[What the task requires]
Below are some entries. Copy each line in them that holds "helices".
"""
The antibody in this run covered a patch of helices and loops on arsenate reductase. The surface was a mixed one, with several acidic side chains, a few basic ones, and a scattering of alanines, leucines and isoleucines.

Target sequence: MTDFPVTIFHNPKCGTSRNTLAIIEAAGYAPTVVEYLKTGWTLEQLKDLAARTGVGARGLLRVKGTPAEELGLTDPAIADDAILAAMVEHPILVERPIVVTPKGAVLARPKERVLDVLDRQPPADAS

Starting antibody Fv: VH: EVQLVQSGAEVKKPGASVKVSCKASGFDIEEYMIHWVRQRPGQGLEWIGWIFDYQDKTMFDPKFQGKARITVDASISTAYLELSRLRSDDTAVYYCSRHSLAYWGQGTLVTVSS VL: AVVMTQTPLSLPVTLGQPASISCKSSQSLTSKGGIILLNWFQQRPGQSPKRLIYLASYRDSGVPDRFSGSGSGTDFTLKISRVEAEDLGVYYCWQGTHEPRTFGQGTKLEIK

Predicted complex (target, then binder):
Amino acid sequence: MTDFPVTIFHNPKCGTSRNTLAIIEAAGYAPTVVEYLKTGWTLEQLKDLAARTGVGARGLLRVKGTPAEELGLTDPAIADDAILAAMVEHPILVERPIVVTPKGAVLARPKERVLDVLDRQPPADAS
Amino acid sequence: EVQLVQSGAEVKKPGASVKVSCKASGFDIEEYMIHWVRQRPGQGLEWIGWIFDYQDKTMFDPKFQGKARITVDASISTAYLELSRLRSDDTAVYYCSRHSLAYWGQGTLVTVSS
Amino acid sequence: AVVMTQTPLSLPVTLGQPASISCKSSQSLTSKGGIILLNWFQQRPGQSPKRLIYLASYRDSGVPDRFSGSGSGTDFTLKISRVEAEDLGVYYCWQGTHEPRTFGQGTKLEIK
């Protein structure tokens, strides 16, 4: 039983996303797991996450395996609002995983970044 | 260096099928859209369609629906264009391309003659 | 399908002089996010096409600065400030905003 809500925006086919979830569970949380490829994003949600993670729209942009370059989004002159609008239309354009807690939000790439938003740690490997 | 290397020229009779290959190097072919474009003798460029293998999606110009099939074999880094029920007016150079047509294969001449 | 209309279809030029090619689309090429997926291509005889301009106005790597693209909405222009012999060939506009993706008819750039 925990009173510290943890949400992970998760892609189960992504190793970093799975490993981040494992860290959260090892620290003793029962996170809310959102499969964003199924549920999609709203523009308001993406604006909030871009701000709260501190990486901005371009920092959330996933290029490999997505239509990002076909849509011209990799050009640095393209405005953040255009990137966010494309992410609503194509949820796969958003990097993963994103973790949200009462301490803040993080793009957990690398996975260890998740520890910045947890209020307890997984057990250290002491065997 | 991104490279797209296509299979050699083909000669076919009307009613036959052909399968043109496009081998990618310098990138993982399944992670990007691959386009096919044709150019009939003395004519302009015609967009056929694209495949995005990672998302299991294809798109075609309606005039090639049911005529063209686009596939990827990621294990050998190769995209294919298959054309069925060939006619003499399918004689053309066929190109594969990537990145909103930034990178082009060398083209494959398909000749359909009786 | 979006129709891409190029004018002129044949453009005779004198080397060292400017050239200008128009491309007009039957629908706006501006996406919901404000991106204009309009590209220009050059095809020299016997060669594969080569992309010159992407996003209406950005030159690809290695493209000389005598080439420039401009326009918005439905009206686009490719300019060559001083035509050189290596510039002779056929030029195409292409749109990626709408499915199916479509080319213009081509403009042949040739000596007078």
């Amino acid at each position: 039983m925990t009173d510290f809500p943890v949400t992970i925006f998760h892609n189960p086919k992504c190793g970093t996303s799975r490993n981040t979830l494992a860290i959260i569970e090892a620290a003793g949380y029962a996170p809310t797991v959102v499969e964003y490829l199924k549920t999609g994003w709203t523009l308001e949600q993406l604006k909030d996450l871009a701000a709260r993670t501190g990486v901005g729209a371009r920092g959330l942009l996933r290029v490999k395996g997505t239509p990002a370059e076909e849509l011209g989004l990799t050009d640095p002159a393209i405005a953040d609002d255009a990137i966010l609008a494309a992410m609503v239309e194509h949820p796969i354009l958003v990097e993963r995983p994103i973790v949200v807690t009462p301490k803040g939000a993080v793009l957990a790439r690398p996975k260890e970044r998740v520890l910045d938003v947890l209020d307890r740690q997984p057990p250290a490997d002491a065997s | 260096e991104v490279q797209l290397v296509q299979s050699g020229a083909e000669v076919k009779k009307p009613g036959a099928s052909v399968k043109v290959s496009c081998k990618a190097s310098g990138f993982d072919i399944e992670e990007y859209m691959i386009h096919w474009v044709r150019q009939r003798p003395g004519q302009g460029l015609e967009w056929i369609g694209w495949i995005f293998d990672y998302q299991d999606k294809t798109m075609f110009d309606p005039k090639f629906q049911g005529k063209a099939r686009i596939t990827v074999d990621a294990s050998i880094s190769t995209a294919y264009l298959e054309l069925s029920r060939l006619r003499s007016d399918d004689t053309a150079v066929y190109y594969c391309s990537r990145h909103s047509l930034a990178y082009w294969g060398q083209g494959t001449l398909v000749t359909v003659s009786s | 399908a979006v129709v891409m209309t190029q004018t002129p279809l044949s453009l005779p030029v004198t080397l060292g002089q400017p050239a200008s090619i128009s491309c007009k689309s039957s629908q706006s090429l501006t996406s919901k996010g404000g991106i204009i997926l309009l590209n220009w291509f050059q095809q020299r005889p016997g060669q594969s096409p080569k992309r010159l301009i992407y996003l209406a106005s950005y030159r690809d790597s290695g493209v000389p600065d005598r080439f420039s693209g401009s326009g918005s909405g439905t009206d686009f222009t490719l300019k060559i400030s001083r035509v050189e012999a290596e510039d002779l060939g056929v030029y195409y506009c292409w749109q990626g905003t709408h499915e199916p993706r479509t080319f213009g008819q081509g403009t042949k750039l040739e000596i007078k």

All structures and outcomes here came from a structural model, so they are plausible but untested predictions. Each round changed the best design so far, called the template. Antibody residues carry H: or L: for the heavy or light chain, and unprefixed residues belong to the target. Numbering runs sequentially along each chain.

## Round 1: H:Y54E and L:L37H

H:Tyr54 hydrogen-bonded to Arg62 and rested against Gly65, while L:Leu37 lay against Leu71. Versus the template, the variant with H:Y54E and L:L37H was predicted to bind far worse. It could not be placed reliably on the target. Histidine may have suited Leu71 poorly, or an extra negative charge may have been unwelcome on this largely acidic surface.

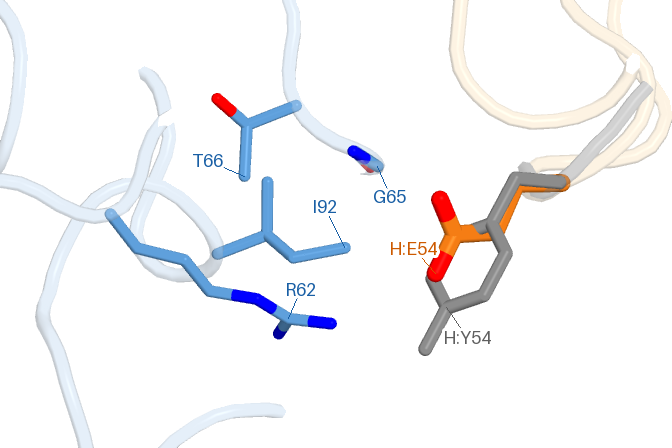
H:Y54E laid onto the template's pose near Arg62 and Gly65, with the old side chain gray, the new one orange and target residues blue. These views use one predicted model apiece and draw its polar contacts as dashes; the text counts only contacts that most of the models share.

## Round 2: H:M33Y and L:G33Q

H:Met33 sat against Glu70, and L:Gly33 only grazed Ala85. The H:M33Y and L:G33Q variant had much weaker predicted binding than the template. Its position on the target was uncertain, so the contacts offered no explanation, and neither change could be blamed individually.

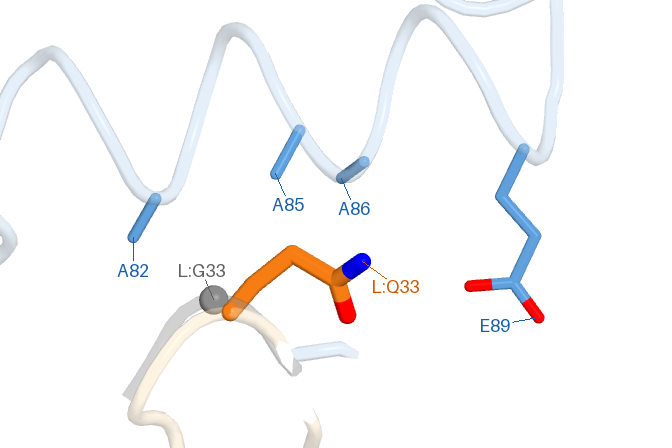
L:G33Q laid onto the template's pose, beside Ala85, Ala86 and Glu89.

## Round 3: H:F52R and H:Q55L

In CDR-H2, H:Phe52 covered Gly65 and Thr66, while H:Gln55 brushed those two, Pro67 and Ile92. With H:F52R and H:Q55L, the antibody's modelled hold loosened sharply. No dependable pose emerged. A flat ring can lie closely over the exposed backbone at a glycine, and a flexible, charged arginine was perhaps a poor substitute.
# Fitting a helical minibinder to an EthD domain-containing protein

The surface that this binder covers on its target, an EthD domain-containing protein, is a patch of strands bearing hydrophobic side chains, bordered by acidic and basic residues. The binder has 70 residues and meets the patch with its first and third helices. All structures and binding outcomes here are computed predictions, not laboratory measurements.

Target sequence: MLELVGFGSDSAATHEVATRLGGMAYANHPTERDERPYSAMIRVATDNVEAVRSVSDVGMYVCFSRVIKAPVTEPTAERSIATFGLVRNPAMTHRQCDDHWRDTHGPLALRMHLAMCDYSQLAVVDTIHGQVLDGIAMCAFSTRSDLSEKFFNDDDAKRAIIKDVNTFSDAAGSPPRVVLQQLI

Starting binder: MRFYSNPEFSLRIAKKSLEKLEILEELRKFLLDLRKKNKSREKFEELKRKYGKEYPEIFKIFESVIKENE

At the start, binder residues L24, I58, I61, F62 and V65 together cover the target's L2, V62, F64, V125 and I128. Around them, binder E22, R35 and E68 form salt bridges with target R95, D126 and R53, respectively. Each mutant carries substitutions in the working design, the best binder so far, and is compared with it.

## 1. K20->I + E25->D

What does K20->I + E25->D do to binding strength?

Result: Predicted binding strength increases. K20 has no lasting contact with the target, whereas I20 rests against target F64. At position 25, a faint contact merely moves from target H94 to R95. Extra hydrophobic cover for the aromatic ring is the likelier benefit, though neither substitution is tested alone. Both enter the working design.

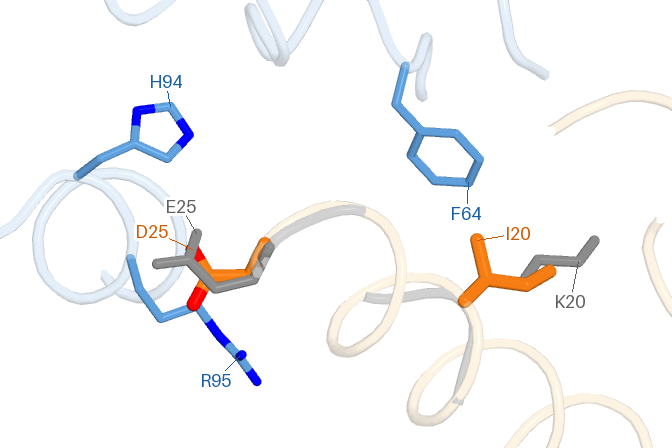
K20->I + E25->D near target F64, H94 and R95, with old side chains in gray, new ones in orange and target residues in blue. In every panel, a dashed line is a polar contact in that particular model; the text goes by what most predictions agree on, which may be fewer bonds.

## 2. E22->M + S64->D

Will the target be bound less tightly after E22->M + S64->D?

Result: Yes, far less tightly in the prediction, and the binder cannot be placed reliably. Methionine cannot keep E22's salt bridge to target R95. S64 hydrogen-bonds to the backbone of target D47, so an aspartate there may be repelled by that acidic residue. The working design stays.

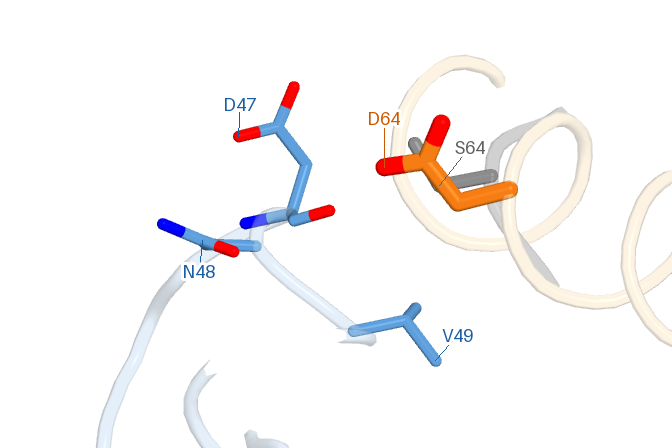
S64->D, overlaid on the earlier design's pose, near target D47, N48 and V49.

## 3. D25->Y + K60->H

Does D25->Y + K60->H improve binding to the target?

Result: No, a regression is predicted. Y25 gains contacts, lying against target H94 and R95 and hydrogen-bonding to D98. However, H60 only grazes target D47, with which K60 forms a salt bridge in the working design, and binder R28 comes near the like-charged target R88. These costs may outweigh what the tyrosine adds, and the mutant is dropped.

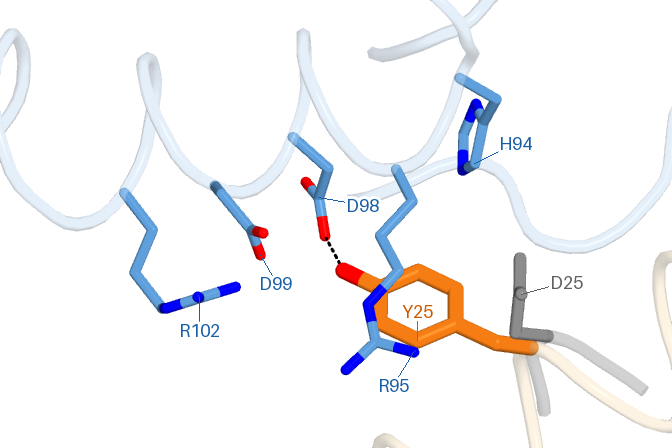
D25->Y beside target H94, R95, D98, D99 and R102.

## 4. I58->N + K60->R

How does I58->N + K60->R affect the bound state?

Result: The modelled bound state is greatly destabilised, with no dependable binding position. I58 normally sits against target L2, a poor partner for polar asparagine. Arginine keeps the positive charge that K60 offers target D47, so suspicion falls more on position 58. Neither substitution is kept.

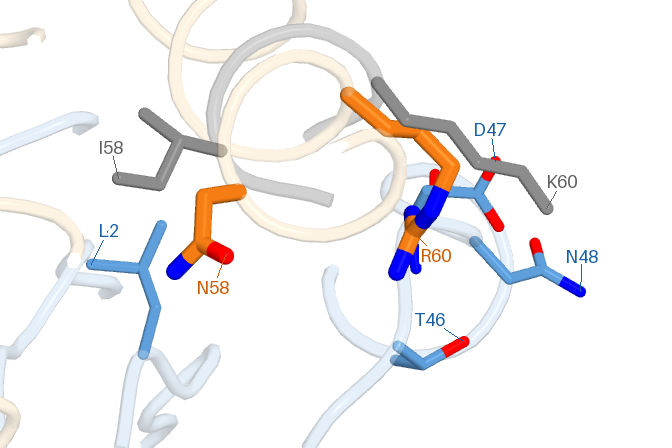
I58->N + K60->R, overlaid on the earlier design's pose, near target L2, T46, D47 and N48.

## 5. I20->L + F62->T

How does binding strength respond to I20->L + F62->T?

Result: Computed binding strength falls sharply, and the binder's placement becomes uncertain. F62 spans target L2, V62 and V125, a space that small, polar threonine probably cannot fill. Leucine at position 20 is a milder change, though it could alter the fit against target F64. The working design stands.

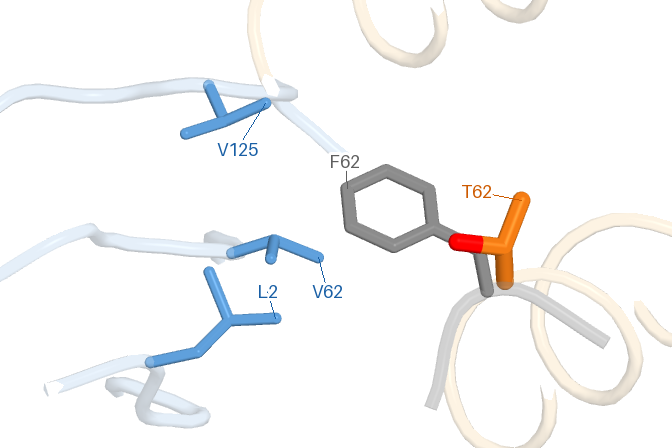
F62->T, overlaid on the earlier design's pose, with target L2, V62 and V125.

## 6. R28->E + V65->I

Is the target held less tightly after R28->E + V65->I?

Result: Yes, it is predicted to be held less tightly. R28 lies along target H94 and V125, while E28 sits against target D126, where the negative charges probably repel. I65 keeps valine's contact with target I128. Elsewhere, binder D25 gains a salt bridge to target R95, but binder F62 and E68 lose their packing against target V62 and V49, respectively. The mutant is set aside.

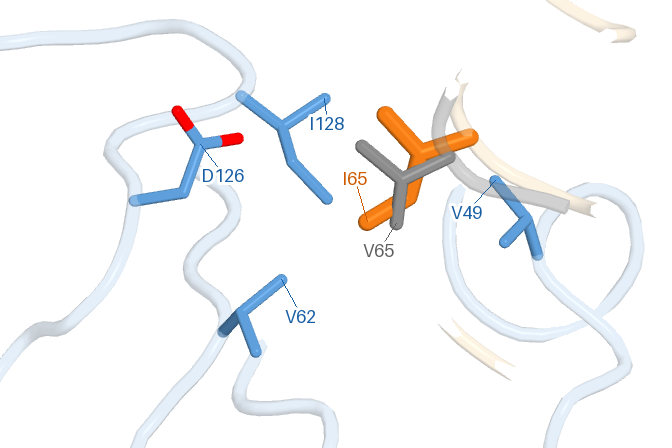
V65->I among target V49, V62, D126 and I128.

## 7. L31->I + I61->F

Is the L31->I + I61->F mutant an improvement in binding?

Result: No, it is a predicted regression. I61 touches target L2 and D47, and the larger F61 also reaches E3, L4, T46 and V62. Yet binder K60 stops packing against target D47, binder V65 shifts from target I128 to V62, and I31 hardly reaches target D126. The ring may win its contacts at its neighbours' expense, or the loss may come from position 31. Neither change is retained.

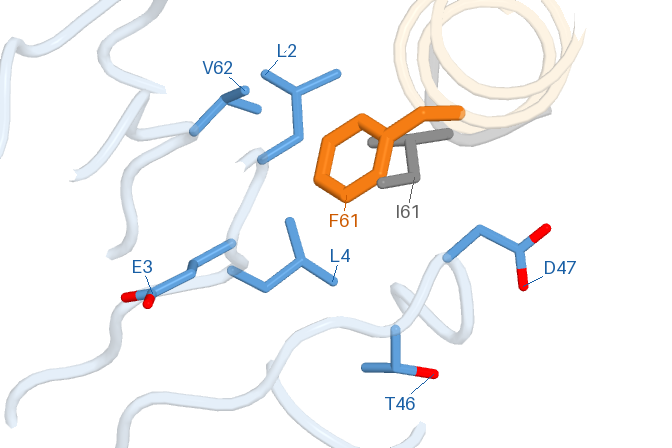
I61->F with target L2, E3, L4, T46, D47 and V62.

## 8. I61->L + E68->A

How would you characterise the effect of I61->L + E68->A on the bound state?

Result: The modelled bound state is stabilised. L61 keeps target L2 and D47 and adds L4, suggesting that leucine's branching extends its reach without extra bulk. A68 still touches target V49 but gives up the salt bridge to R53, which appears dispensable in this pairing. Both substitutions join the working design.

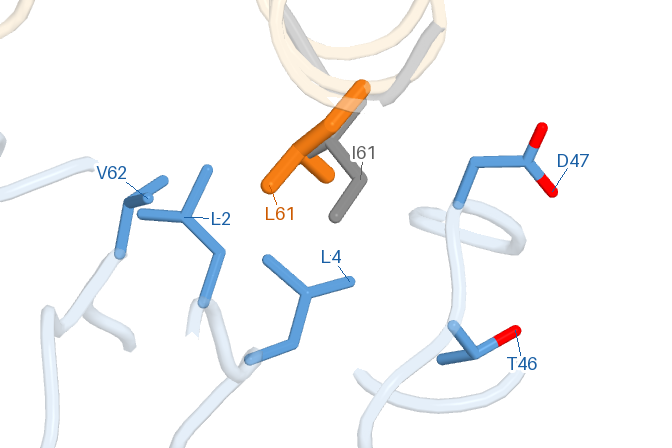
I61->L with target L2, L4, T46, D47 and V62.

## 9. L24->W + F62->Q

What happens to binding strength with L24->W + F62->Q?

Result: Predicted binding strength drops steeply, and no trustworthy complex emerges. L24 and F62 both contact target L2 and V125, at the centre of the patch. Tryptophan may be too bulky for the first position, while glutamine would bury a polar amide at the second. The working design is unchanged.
"""
[Answer box]
The antibody in this run covered a patch of helices and loops on arsenate reductase. The surface was a mixed one, with several acidic side chains, a few basic ones, and a scattering of alanines, leucines and isoleucines.
The surface that this binder covers on its target, an EthD domain-containing protein, is a patch of strands bearing hydrophobic side chains, bordered by acidic and basic residues. The binder has 70 residues and meets the patch with its first and third helices. All structures and binding outcomes here are computed predictions, not laboratory measurements.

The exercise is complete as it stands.